**What is needed**
In the entries below, count each line where "near" appears. Give the total and nothing more.

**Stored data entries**
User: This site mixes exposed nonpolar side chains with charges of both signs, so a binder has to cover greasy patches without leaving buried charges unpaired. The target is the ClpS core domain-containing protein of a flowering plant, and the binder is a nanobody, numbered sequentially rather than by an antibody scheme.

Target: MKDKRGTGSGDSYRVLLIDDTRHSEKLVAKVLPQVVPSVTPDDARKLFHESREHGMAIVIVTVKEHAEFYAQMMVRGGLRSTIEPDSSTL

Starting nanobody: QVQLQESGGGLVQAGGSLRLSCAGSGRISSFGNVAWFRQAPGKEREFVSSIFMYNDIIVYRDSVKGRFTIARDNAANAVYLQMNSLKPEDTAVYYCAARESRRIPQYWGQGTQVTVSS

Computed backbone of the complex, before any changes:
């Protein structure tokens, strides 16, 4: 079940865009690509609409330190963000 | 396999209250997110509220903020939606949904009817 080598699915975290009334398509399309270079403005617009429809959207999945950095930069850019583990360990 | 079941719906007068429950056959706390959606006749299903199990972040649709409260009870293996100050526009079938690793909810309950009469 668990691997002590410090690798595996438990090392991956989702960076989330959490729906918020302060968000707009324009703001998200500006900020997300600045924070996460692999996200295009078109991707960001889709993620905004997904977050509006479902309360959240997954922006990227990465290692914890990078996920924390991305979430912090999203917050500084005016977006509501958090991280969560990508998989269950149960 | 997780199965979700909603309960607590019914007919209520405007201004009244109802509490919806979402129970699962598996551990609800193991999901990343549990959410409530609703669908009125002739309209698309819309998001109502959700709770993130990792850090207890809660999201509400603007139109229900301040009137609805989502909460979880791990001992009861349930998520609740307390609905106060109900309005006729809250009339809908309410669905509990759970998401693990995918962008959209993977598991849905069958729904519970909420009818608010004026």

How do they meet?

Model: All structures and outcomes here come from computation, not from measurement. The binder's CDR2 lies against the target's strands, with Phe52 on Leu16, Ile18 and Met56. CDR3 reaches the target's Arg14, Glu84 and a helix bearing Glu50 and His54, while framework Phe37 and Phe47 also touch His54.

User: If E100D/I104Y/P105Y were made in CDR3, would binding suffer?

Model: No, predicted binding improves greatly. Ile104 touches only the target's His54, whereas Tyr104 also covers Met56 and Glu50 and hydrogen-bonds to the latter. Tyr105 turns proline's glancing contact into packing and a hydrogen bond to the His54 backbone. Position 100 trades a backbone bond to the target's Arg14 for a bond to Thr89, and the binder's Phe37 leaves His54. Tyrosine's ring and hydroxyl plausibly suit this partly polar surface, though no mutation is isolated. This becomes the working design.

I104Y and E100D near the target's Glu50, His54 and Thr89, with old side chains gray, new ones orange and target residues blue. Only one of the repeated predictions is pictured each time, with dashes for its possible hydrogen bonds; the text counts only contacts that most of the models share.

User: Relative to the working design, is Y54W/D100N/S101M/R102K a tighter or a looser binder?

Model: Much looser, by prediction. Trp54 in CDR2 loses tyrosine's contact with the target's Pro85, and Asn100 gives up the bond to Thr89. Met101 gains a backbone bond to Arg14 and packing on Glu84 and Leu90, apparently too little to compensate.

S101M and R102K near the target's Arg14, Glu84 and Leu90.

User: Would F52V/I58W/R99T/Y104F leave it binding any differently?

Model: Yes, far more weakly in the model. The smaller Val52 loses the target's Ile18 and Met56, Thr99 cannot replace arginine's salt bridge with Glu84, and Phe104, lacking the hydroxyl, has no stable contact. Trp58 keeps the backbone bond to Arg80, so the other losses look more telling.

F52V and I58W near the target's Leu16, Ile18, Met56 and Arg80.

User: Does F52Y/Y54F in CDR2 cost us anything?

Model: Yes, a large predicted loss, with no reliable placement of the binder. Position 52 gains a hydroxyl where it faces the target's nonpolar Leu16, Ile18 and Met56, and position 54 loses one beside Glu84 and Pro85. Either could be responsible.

**Answer section**
3